Harmonization of the aerosol models in remote sensing and global transport models for data assimilation from new generation of polarimetric measurements

New generation of the multi-angular polarimeters (3MI, PACE/SPEX and HARP2) will essentially improve the aerosol characterization from remote sensing measurements, providing extended set of the advanced optical and microphysical properties. This will open new possibility for aerosol composition assimilation.

Significant differences exist at present time between aerosol modelling methodologies employed in various remote sensing algorithms and global climate models. This complicates the aerosol data assimilations in reanalysis.  This gap also impacts remote sensing approaches, as global climate models provide global information about aerosol masses emissions, accounting for atmospheric states, aerosol sources, and sinks. Consequently, the aerosol information predicted or derived climatologically from global climate models, such as aerosol type and vertical profile, serves as valuable a priori information to constrain remote sensing measurements.

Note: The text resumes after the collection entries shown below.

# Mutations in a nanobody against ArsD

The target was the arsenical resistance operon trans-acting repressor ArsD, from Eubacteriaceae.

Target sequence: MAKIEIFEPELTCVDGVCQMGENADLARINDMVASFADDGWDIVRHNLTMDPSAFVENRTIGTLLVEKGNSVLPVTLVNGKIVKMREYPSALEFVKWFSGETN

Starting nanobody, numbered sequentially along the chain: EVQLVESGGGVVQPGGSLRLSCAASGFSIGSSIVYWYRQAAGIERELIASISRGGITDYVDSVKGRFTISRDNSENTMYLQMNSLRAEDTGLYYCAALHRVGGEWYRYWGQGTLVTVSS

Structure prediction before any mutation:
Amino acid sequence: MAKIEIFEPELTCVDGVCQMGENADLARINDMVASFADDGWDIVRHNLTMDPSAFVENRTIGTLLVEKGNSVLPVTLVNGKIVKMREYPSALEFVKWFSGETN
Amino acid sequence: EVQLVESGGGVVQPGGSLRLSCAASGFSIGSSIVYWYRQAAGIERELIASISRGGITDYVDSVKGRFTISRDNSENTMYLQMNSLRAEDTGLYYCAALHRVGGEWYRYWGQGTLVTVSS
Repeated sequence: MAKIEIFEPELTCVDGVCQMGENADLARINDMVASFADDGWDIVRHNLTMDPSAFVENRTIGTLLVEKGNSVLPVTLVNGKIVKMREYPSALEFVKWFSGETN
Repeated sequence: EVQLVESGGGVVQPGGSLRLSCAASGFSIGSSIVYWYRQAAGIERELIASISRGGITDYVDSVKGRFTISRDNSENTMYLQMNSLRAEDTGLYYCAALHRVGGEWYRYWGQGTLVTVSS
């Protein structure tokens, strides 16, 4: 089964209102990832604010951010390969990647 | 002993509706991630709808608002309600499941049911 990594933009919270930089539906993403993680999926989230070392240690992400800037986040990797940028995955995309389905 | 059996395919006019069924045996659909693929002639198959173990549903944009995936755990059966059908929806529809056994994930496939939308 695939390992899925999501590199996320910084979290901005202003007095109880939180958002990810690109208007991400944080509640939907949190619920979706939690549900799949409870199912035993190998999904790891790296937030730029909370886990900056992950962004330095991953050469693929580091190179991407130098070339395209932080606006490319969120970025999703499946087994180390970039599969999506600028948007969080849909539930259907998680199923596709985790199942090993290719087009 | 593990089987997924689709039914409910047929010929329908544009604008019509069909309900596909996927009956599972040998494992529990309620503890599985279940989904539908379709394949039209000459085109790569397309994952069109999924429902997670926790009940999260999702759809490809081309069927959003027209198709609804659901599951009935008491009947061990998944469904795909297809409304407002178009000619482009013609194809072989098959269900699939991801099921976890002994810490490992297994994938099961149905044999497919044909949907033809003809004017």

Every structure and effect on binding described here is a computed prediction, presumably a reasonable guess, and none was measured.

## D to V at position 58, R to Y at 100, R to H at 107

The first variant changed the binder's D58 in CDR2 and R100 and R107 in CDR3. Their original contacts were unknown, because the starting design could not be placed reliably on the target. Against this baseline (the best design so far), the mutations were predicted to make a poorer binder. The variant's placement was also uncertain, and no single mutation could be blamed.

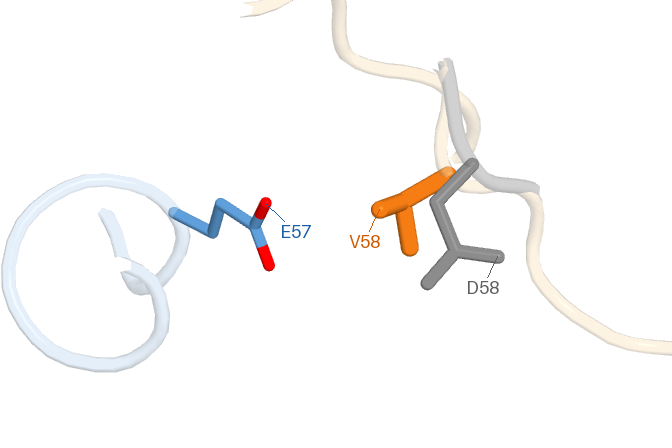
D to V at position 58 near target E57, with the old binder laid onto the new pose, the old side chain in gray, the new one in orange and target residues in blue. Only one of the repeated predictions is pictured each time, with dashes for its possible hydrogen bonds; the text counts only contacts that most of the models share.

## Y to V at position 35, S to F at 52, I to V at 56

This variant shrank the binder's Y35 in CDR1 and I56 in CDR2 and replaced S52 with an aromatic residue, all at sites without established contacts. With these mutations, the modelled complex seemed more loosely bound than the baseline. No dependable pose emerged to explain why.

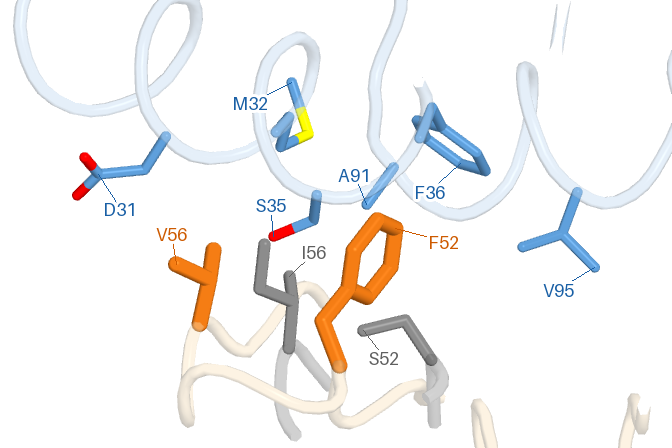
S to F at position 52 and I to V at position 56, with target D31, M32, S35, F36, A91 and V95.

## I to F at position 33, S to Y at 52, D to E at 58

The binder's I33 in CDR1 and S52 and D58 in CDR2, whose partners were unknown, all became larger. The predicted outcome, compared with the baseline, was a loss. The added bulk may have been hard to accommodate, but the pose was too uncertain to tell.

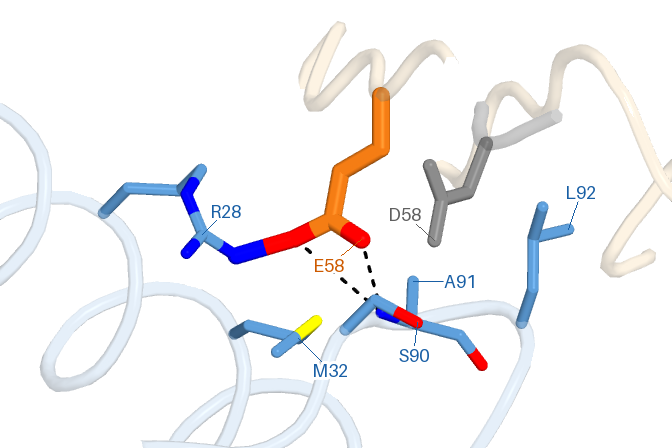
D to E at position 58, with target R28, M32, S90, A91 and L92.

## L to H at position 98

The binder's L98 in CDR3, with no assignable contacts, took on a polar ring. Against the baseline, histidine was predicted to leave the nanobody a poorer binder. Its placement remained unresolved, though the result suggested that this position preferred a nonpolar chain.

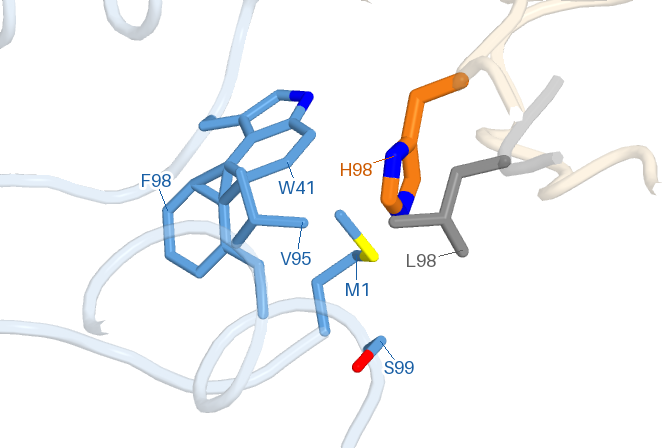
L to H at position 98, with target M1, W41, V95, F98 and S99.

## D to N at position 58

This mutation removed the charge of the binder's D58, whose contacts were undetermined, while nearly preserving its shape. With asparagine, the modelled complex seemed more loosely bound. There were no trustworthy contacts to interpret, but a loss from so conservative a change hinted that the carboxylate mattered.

Directly applying the CAMS aerosol modelling approach to remote sensing introduces complexities in the forward model and significantly increases the number of retrieved parameters. However, achieving harmonization between aerosol approaches in global climate modelling and remote sensing holds the potential to enhance the accuracy of aerosol retrieval, as well provide new possibility for aerosol parameters assimilations.

Here we discuss feasibility studies on harmonization of aerosol model approaches in remote sensing and transport models. Different retrieval approaches harmonized with CAMS aerosol model representation are tested on synthetic and real PARASOL measurements as a proxy for future 3MI instrument. The retrieved optical properties are compared with CAMD reanalysis data collocated to PARASOL measurements and will be discussed.